## YOUR GOAL
Each line below from the "With Q101E, the" line through the "## Step 6: L98V" line, those two included, must be restated word for word; the pictures must not be.

## DATASET
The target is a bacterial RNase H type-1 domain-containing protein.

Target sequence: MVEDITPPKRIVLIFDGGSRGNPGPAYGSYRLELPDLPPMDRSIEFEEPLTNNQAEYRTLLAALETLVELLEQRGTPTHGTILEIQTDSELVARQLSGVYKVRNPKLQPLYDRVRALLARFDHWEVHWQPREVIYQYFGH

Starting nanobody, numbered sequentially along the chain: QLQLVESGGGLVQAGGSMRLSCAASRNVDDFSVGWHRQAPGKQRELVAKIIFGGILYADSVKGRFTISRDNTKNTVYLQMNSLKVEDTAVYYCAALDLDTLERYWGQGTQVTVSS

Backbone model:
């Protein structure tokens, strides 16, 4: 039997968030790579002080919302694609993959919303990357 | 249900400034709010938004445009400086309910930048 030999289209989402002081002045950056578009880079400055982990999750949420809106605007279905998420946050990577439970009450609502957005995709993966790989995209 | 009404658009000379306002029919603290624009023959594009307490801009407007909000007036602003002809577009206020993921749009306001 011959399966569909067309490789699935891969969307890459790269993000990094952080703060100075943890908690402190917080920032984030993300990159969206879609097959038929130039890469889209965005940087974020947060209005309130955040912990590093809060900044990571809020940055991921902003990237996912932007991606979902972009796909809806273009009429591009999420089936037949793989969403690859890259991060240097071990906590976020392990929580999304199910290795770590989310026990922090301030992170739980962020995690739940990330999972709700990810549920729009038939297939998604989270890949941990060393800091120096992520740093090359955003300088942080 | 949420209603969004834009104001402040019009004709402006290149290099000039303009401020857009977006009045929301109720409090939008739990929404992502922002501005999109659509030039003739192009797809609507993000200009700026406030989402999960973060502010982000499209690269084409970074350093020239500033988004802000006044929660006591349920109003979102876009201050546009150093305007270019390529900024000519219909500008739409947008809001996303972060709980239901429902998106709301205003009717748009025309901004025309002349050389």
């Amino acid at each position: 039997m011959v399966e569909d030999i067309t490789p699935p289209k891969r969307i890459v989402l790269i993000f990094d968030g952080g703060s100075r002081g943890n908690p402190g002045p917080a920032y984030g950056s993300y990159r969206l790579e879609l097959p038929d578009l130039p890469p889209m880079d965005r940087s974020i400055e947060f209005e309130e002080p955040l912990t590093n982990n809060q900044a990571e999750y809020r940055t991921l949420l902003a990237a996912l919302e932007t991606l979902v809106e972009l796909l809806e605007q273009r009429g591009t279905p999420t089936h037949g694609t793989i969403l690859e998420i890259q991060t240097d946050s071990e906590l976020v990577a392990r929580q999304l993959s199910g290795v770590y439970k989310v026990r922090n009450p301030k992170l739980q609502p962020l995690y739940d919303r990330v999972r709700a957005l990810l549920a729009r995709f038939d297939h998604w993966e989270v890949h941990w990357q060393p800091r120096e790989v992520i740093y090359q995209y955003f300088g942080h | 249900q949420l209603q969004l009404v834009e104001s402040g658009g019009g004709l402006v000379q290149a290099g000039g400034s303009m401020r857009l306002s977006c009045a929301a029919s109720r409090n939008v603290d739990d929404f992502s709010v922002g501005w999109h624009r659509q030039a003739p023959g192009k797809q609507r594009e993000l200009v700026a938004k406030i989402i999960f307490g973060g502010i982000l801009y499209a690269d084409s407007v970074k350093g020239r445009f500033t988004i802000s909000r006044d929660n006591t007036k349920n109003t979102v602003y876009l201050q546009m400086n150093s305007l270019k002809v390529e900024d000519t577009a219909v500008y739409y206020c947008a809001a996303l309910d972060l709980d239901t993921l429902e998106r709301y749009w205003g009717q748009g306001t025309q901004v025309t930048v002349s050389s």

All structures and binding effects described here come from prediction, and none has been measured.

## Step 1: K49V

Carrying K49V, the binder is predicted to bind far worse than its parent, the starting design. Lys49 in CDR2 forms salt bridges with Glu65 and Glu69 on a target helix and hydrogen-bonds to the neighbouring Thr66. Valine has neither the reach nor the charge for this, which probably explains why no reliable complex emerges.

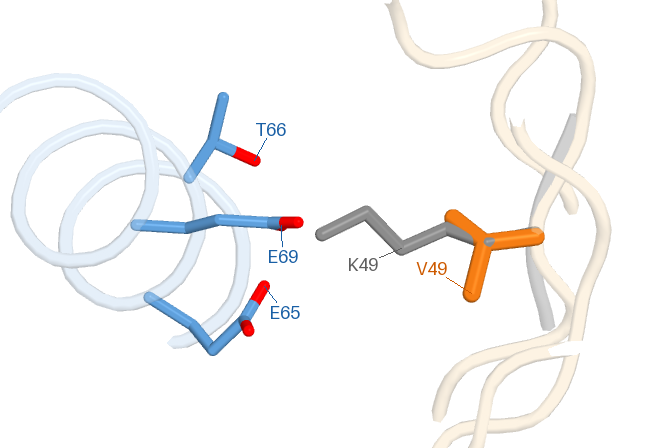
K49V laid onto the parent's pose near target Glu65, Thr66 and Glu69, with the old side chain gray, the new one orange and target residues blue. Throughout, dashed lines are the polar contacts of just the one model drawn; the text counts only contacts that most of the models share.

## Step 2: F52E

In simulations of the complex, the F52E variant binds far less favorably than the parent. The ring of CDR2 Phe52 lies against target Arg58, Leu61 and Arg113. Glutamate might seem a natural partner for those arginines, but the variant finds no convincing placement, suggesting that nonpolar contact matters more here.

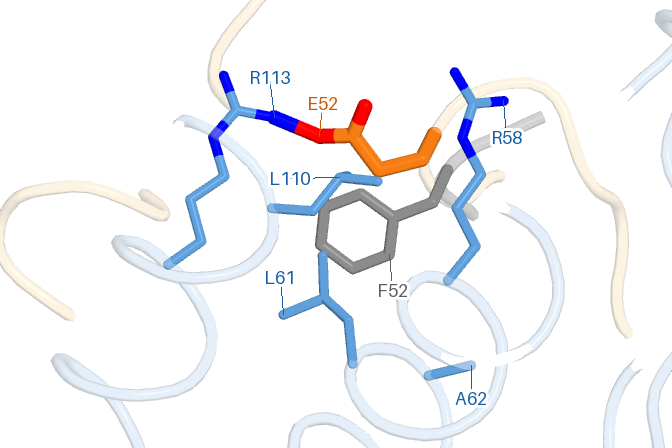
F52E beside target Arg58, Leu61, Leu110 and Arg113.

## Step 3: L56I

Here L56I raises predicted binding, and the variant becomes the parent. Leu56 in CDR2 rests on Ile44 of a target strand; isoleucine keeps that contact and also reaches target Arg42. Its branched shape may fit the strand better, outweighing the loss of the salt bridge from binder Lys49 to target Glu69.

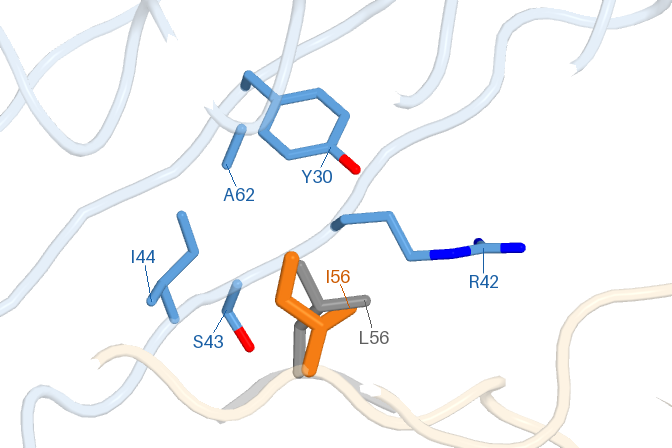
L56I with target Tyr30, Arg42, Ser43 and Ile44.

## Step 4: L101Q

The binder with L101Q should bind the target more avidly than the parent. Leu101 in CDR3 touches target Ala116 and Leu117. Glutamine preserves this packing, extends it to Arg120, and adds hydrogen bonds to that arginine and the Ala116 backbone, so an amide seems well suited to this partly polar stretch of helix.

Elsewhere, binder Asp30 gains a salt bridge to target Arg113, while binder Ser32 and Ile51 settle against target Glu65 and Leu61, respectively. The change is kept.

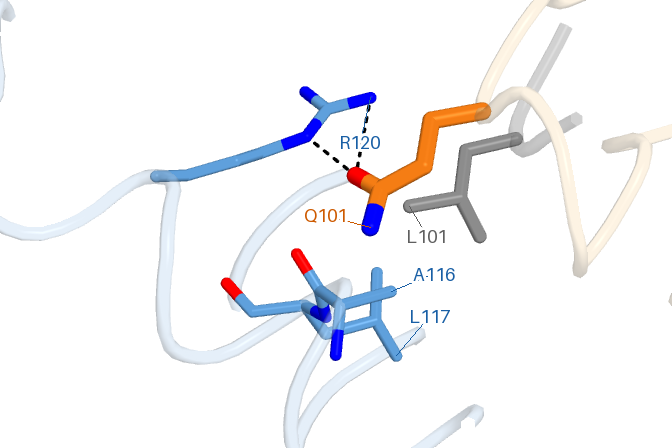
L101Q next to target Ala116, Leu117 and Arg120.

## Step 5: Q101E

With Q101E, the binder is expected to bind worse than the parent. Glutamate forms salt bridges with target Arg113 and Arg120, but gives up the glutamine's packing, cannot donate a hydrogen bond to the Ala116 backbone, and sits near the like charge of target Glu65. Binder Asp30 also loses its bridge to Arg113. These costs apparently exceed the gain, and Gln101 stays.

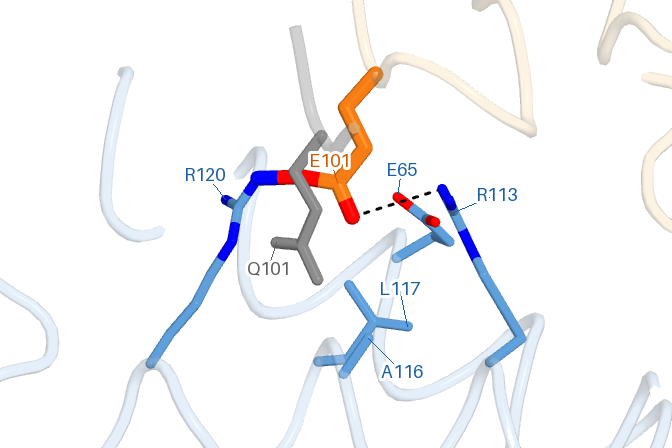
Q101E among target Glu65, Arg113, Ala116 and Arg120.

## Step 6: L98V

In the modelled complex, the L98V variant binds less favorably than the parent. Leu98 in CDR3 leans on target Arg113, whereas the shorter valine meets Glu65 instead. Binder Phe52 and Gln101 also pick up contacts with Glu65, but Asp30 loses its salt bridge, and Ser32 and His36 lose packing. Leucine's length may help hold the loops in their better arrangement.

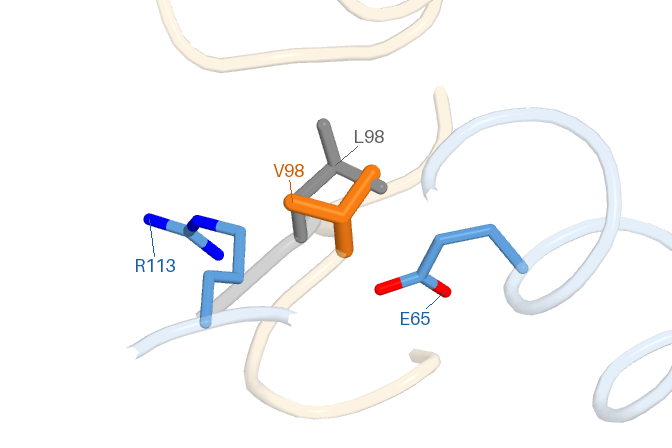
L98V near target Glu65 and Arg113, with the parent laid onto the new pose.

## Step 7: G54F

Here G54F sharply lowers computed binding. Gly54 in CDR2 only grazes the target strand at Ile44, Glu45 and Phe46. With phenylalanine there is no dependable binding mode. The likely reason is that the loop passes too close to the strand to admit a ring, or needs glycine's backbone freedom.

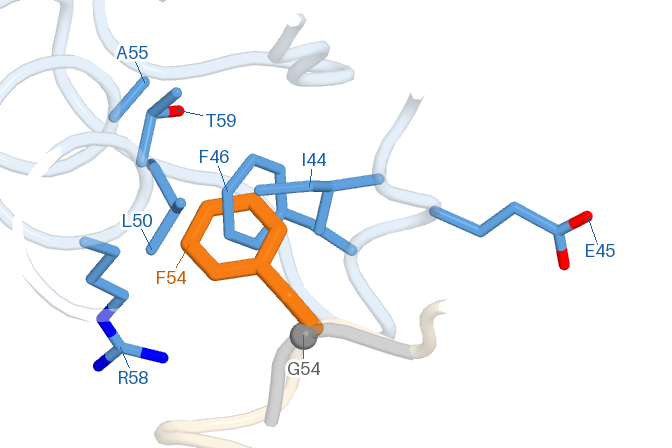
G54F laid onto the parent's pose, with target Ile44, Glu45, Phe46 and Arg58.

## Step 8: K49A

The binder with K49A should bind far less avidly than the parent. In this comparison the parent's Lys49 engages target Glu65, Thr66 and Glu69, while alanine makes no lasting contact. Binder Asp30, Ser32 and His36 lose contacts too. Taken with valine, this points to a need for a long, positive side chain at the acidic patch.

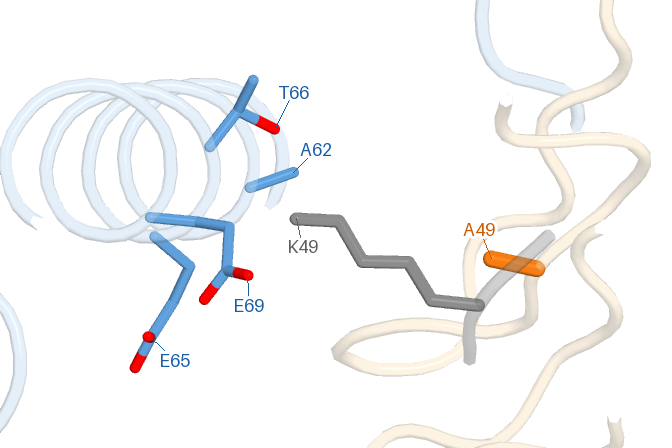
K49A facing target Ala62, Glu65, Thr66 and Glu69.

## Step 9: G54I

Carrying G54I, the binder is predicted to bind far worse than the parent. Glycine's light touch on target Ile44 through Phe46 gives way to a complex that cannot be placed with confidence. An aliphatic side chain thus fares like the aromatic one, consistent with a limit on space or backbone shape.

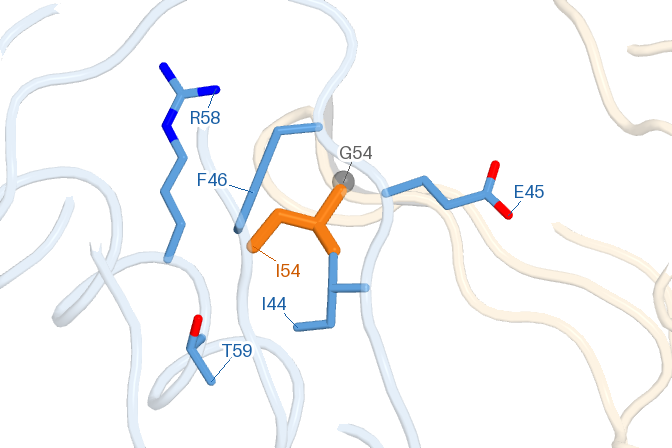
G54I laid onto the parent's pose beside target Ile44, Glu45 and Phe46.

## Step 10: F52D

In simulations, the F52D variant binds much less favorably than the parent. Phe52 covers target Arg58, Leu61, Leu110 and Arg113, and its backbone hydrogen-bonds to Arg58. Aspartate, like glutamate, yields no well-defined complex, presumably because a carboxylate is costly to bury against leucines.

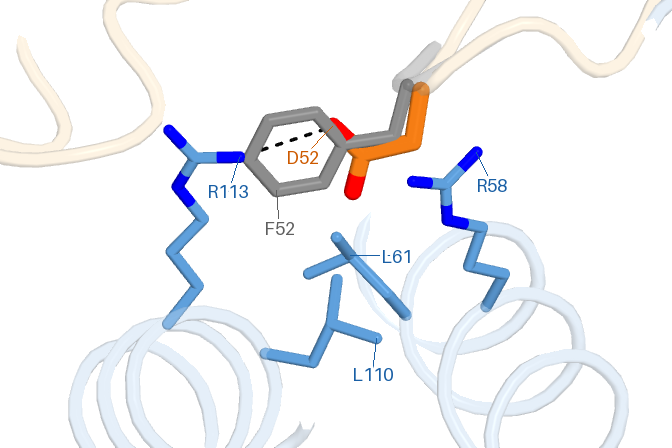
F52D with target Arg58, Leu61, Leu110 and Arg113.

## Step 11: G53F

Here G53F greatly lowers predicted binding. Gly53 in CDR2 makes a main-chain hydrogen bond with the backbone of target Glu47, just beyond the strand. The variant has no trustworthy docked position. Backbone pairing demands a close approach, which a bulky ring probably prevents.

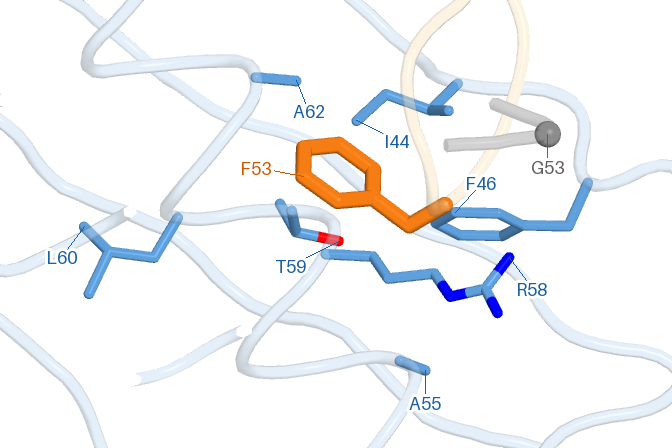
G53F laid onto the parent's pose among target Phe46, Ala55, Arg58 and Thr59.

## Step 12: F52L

## EXERCISE OUTPUT
With Q101E, the binder is expected to bind worse than the parent. Glutamate forms salt bridges with target Arg113 and Arg120, but gives up the glutamine's packing, cannot donate a hydrogen bond to the Ala116 backbone, and sits near the like charge of target Glu65. Binder Asp30 also loses its bridge to Arg113. These costs apparently exceed the gain, and Gln101 stays.

Q101E among target Glu65, Arg113, Ala116 and Arg120.

## Step 6: L98V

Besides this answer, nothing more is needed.